Когда полтора года назад зоопарк Копенгагена пригласил детишек на казнь и вскрытие тела жирафа Мариуса, по России прокатилось невиданное цунами возмущения.
А сегодня, когда в зоопарке датского городка Оденсе на глазах у школьников проводили вскрытие льва, отклик нашей публики оказался много спокойнее: негодование сдержанно бурлило, но былого ажиотажа и близко не было. И это радует! Сейчас объясню.
Ещё недавно большинство граждан нашей страны на вопрос, европейцы ли они, ответили бы, как в школе учили: «Да, конечно, мы — европейцы!» Даже на Чукотке так отвечали, хотя где Европа — и где Чукотка…
Сегодня ответ далеко не всегда будет однозначным. Не только из-за опытов на несчастных животных, конечно, хотя истории эти тоже вносят свою лепту в восстановление нашей травмированной самоидентичности.
Ведь для человека нашей цивилизации выглядит странной утилизация живого: человека, жирафа, льва, пусть даже ёжика. Для психики же современного европейца утилизация живого — это нормальное технологическое решение.

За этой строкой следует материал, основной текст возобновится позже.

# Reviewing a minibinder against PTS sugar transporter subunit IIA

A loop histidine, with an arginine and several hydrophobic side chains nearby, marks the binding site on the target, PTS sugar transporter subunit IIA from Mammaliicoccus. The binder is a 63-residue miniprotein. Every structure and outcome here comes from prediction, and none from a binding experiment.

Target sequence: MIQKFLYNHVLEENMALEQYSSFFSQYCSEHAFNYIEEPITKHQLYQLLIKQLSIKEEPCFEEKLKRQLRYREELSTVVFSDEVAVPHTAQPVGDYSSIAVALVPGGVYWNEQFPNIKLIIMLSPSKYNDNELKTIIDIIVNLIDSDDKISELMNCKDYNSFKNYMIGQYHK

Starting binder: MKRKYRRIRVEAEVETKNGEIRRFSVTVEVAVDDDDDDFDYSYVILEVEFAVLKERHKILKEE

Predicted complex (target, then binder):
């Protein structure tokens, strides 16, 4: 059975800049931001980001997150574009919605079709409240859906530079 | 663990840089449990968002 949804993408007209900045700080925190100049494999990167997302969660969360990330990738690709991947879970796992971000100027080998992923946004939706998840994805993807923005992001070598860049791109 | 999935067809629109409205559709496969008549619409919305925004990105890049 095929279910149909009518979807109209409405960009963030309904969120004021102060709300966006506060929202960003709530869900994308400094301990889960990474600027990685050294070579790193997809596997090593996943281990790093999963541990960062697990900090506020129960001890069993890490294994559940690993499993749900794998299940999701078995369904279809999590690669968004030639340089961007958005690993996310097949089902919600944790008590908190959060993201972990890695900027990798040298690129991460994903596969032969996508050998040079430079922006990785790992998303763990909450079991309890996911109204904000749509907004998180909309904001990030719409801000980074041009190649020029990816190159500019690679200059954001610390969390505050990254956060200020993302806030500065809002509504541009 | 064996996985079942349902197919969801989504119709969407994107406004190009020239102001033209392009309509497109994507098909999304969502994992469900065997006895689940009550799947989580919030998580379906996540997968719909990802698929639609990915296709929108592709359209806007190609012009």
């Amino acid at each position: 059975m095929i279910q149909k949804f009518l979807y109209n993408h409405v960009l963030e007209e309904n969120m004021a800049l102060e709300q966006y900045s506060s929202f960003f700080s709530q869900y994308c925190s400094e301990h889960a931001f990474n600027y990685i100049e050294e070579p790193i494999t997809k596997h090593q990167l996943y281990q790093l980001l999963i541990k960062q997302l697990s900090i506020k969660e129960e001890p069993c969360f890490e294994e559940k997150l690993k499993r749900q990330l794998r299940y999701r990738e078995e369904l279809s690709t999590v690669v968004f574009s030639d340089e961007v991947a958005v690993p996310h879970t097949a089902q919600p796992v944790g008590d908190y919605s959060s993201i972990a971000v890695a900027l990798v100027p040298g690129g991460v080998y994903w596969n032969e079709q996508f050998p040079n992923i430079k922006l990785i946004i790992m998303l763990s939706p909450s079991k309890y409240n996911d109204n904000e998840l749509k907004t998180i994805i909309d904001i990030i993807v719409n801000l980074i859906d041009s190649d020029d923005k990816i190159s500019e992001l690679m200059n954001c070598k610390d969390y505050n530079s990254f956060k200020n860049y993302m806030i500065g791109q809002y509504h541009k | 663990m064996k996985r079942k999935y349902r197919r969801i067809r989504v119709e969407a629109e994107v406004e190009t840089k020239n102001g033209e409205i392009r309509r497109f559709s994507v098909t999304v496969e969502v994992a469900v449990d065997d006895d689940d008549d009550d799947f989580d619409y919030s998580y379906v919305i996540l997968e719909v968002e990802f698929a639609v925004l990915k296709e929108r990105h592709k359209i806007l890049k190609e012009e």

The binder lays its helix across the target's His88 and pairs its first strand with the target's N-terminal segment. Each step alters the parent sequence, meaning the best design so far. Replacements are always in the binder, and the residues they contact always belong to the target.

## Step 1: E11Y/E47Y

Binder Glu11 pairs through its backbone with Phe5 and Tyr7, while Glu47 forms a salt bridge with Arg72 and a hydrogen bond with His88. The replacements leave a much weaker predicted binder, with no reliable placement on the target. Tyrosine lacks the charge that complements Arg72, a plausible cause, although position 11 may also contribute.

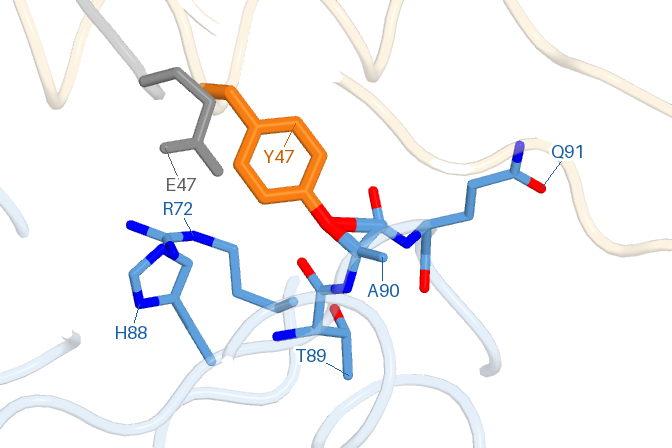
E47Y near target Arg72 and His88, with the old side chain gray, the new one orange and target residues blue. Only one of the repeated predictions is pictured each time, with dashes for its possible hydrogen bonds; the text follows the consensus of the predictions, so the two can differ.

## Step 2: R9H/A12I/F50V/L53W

Как в Дахау технологично решали вопрос с лишними человеческими жизнями, так же в Дании сегодня решают вопрос с жизнями излишне расплодившихся животных в зоопарке.

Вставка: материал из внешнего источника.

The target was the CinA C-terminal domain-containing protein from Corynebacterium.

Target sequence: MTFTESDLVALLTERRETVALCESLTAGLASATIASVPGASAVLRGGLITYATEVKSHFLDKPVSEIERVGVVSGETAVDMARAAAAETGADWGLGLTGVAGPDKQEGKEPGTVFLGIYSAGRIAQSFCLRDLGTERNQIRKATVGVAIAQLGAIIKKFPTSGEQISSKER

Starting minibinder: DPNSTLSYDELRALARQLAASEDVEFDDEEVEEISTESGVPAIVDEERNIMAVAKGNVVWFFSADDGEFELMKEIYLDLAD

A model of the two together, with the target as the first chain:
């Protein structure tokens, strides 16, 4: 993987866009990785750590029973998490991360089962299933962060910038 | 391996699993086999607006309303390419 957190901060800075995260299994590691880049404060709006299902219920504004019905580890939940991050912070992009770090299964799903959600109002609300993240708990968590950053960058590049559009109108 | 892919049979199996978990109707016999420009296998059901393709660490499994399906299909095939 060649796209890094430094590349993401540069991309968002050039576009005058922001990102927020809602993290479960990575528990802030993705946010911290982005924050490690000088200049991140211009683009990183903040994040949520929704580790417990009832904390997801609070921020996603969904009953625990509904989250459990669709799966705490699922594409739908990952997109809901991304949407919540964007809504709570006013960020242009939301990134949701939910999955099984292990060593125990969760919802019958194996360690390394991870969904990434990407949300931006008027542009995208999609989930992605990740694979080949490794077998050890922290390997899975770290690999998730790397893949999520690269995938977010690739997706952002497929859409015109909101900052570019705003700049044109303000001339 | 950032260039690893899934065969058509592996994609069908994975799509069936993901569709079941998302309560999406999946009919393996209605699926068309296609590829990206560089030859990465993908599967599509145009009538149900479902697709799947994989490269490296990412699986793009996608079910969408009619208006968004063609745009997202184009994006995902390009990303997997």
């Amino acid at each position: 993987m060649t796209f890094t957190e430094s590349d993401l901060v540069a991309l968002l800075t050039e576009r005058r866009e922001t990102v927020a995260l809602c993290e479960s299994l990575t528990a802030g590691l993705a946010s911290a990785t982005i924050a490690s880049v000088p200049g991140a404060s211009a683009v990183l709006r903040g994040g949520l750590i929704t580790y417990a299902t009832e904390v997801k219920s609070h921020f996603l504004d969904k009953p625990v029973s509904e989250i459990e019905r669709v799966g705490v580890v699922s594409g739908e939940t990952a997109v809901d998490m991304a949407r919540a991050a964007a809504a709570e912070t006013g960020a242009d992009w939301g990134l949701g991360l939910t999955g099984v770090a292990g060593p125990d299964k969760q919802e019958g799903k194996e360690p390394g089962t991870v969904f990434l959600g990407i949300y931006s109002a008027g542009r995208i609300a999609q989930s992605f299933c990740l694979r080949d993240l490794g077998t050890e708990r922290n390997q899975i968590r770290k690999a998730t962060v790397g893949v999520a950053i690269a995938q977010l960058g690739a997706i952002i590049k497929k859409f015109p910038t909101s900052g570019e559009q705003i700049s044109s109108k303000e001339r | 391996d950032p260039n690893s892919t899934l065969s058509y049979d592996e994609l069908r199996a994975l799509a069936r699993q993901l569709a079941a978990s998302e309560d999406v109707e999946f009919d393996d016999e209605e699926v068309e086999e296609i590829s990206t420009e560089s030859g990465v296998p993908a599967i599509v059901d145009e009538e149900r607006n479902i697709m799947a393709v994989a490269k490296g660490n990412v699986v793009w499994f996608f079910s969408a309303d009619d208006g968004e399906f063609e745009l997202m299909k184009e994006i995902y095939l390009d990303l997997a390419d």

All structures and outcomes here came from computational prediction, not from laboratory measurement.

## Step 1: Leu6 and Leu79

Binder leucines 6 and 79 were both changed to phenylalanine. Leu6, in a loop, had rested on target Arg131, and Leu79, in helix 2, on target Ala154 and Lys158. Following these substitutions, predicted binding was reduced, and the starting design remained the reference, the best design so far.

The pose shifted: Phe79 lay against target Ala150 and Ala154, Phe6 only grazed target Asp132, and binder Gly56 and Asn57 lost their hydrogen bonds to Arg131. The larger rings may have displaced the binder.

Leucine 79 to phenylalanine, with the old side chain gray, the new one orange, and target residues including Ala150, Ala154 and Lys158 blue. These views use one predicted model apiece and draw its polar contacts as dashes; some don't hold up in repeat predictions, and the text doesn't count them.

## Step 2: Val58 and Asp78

Как в Европе 40-х годов прошлого века перед утилизацией людей у них конвейерным способом вынимали золотые коронки, чтобы ценности не пропали, так и в зоопарках Дании из расчленения утилизированных животных извлекают прибыль, продавая детям билеты в этот «анатомический театр».
Выгодно «утилизировать человеческий материал» в рамках русской цивилизации никогда в сознании не укреплялось, несмотря на то что в непростой истории нашей страны повстречаться со смертью можно на каждой странице. Была ненависть, была жажда мести, было много сильных чувств, но зато это были чувства, а не равнодушная служба технологиям.
Картина с животными у нас тоже совсем иная. Принято у наших крестьян в деревнях на дворе свинью резать, а среди мусульман — публично барана на Курбан-байрам жертвовать. Но происходит это не ради некрофильской утилизации жизни с попутным удовлетворением любопытства за деньги.
У нас животные если публично и погибают, то без специально направленного детского внимания. И ради продолжения жизни человека в её буквальном или сакральном, символическом смысле. К другому наша психика не готова, включая детскую. Потому так дико выглядят для нас технологические процессы в датских зоопарках.
Только малообразованный технологичный человек может полагать, будто мотивы действий человека не важны, и что сравнивать можно одни лишь результаты. На самом деле мотивы гораздо важнее, и именно принятые в обществе мотивы поступков отличают друг от друга страны и цивилизации, находящиеся на разных ступенях развития. А вовсе не количество айфонов на душу населения.
Когда-то технологичные ужасы Дахау стали возможными потому, что часть Европы растоптала христианскую часть своего сознания. Пока христианство удерживало узду на варварстве, эта цивилизация дарила миру хоралы Баха и фрески Микеланджело. В последний век европейское сознание сбрасывает с себя такую культурную связь и проявляет всё большую склонность к технологической некрофилии.
Конечно, в психике далеко не каждого европейца можно сегодня увидеть признаки деградации. В Европе ещё много людей, которые пытаются сохранить ценностные ориентиры жизни и развивать их.
Однако если говорить о динамике процессов внутри европейской цивилизации в целом, то очевидна также и её неспособность вернуться к своему варварскому «детству».
Варварство соседней с нами цивилизации было ярким, живым и естественным этапом её развития, отжившим своё и умершим в далёком прошлом.
И потому в европейском сознании происходит сегодня, как видно это и на примерах с публично расчленяемыми животными, всего лишь красиво обставленное возвращение к трупу.